Usman brought heavy rains that caused floods and loosened the soil, triggering landslides in some areas.
Rescue teams were still searching for several missing in the affected areas, emergency officials said.
Typhoon Mangkhut, the strongest typhoon of 2018, battered the southeast Asian country in September, packing winds of up to 270 kph (165 mph) and wreaking devastation across the northern Philippines.
A disaster agency spokesperson said the people, including a three-year-old boy, were reported dead as of this morning after a tropical cyclone barrelled through the eastern Visayas and Bicol regions yesterday.
In Eastern Visayas, three people were reported killed in a landslide and three due to drowning.
More than 22,000 people fled their homes ahead of the storm, which destroyed rice and corn crops and left some roads and bridges inaccessible, according to regional disaster officials.
Thousands of passengers were stranded at seaports, airports and bus terminals as dozens of inter-island trips were cancelled.
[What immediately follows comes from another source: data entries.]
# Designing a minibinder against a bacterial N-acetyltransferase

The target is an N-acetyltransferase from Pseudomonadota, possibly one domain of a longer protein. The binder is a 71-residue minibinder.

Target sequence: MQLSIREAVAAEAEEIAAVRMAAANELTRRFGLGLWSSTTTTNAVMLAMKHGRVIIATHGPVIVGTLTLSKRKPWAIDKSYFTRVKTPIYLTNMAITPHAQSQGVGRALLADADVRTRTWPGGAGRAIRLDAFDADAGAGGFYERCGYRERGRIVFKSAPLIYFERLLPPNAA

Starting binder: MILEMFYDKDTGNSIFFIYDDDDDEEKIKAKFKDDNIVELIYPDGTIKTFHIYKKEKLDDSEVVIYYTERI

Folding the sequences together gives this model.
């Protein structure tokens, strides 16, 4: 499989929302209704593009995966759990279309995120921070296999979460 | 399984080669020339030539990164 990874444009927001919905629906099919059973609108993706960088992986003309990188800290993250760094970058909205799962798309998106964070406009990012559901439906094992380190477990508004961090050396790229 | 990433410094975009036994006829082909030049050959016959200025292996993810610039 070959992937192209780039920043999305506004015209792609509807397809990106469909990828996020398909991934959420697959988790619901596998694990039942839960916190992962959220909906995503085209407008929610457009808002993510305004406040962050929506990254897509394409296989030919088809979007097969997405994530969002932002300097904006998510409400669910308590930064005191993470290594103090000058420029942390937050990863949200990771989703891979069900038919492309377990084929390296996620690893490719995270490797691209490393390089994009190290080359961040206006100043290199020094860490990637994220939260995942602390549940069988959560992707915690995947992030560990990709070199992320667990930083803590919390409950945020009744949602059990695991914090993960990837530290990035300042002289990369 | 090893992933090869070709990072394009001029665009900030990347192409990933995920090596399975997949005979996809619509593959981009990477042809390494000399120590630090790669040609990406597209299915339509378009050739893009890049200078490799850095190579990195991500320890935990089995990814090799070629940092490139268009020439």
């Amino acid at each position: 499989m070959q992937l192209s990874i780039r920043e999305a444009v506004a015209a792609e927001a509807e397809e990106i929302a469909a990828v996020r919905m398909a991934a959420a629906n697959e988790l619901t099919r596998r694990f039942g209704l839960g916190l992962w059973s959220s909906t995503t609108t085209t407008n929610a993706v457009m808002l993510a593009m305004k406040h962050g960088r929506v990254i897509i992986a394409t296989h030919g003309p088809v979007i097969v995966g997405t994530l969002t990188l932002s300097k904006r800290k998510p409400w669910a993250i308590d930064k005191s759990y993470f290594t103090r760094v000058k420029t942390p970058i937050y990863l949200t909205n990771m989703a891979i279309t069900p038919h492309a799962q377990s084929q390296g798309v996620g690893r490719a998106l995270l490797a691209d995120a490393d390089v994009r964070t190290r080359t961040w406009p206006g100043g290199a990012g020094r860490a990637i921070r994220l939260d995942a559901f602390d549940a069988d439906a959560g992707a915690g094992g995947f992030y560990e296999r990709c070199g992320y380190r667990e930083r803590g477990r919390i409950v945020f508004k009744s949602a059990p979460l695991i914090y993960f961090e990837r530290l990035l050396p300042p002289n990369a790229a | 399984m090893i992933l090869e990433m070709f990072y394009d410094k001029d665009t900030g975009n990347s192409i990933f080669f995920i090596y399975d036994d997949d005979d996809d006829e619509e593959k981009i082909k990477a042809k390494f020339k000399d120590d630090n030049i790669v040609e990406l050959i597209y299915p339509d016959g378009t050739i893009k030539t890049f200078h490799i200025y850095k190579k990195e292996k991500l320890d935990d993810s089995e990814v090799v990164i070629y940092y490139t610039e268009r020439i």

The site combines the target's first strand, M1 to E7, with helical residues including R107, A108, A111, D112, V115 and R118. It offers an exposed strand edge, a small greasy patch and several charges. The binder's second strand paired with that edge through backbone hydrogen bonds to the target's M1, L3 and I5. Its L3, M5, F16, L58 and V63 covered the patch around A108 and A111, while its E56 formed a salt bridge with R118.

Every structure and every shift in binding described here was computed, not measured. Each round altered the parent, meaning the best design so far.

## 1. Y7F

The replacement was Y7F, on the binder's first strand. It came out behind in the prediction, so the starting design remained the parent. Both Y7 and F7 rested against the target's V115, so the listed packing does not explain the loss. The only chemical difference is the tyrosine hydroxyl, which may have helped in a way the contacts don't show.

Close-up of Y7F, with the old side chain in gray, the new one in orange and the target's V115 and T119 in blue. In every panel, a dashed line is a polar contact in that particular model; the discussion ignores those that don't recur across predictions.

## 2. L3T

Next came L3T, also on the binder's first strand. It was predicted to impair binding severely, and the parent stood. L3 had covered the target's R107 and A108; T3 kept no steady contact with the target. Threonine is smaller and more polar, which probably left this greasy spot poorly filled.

The weather bureau said the tropical depression, locally named Usman, has weakened into a low-pressure area after making landfall but warned that eastern and central provinces would continue to experience rains.
A cold front and the northeast monsoon were also bringing bad weather over the capital, Manila, and other parts of the country, which could dampen usually rowdy New Year's Eve celebrations.
The worst storm to hit the Philippines in a generation occurred in 2013, when Super Typhoon Yolanda killed more than 6,000 people and displaced almost 4 million others.